• _Extracted material_
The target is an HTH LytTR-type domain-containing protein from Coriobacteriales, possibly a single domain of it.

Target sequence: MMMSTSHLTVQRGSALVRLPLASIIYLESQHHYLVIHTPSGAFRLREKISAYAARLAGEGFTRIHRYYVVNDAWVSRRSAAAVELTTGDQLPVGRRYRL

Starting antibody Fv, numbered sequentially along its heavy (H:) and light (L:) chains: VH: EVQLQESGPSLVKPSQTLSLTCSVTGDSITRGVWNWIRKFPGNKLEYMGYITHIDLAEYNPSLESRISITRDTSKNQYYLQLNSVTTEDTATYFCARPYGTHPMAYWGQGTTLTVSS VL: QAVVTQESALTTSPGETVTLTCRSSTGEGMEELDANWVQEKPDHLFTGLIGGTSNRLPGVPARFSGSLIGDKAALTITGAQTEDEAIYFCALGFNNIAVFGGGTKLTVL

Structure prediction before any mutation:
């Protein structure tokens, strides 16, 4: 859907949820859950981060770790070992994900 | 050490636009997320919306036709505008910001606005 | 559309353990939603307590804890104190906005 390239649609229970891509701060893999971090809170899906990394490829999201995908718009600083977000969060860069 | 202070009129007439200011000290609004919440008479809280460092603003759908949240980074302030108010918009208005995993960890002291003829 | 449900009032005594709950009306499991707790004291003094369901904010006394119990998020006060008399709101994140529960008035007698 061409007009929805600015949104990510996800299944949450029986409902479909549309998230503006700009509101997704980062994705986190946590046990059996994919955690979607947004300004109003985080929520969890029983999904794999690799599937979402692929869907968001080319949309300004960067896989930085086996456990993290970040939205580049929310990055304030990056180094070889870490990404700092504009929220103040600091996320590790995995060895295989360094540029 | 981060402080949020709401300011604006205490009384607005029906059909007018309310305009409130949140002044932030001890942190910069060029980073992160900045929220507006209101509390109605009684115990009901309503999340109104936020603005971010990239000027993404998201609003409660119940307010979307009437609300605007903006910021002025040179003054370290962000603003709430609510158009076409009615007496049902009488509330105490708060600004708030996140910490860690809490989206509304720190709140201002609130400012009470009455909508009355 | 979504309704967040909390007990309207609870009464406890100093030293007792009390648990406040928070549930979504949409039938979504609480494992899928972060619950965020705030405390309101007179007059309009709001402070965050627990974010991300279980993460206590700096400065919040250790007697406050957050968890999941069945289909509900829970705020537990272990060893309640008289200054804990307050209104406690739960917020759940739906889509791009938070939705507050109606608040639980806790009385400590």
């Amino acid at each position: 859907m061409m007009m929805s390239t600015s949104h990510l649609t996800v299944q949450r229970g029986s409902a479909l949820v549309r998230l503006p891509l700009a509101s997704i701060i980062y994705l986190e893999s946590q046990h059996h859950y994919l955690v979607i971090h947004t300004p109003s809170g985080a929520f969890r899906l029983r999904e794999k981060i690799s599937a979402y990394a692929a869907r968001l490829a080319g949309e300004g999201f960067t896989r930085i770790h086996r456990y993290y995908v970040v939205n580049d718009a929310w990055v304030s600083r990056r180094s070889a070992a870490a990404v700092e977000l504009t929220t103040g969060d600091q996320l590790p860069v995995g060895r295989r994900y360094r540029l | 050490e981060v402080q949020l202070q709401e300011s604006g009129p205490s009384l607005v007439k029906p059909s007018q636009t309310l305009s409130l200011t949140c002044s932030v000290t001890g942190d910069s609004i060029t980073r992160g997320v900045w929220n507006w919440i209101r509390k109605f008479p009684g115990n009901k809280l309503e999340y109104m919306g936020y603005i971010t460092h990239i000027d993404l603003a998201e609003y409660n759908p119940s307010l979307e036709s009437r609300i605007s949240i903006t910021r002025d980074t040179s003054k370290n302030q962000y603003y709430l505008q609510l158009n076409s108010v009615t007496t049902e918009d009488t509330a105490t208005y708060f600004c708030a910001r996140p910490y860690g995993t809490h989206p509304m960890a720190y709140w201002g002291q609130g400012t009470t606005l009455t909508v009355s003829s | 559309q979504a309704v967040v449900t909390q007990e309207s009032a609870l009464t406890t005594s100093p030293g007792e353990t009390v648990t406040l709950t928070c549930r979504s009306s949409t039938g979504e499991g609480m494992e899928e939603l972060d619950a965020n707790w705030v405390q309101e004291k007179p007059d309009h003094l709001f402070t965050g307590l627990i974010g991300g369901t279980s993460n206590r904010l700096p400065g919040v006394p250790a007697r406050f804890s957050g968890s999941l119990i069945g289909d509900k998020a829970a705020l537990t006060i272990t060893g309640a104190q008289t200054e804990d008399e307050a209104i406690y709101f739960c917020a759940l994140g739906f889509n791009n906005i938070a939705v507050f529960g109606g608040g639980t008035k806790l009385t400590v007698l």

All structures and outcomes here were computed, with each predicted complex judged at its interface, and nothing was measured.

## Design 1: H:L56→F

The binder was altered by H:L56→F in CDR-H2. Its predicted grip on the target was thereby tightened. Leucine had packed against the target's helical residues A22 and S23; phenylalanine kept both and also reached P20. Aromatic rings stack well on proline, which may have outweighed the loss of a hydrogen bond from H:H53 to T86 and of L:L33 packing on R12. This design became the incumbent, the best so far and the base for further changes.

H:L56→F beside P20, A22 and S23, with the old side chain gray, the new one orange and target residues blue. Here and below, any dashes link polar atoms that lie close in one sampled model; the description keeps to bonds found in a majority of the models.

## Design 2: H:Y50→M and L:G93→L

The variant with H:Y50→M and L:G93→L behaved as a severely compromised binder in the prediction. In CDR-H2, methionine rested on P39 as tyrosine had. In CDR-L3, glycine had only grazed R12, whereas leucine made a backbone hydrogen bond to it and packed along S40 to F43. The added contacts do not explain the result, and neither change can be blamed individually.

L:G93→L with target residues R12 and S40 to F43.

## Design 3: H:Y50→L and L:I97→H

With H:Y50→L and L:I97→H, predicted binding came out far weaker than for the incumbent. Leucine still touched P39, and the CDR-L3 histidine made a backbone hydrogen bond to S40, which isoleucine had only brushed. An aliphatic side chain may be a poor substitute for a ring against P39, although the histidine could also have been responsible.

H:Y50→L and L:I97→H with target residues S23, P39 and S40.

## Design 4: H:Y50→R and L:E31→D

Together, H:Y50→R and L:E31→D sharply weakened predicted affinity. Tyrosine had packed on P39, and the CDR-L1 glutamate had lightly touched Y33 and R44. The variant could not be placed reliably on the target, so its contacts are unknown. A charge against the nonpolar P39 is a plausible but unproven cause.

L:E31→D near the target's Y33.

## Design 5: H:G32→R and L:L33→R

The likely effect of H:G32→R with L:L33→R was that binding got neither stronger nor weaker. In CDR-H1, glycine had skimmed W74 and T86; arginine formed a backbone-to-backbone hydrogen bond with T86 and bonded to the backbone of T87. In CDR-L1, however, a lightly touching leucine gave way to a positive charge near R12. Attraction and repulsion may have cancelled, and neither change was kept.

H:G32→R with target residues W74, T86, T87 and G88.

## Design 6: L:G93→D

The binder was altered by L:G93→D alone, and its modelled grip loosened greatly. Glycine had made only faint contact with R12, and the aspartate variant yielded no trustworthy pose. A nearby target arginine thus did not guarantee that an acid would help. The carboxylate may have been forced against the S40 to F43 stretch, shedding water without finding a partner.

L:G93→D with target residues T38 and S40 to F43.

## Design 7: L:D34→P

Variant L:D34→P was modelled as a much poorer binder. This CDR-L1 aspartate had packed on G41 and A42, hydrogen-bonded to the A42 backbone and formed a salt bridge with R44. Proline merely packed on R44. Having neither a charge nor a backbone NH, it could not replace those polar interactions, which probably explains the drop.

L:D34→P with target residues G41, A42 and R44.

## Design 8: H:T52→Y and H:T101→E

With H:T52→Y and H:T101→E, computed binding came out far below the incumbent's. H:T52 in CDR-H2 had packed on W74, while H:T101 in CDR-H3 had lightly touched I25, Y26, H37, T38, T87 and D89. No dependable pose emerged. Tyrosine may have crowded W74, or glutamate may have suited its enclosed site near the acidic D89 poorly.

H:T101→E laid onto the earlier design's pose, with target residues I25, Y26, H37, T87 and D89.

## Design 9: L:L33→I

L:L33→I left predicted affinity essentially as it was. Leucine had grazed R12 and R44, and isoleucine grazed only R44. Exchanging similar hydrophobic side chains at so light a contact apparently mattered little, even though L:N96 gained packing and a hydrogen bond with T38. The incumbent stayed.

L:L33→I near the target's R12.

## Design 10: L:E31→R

• _What you have to do_
Repeat exactly the lines from the line containing "Variant L:D34→P was" through the last line of the records above, including both, and nothing else.

• _Solution to the problem_
Variant L:D34→P was modelled as a much poorer binder. This CDR-L1 aspartate had packed on G41 and A42, hydrogen-bonded to the A42 backbone and formed a salt bridge with R44. Proline merely packed on R44. Having neither a charge nor a backbone NH, it could not replace those polar interactions, which probably explains the drop.

L:D34→P with target residues G41, A42 and R44.

## Design 8: H:T52→Y and H:T101→E

With H:T52→Y and H:T101→E, computed binding came out far below the incumbent's. H:T52 in CDR-H2 had packed on W74, while H:T101 in CDR-H3 had lightly touched I25, Y26, H37, T38, T87 and D89. No dependable pose emerged. Tyrosine may have crowded W74, or glutamate may have suited its enclosed site near the acidic D89 poorly.

H:T101→E laid onto the earlier design's pose, with target residues I25, Y26, H37, T87 and D89.

## Design 9: L:L33→I

L:L33→I left predicted affinity essentially as it was. Leucine had grazed R12 and R44, and isoleucine grazed only R44. Exchanging similar hydrophobic side chains at so light a contact apparently mattered little, even though L:N96 gained packing and a hydrogen bond with T38. The incumbent stayed.

L:L33→I near the target's R12.

## Design 10: L:E31→R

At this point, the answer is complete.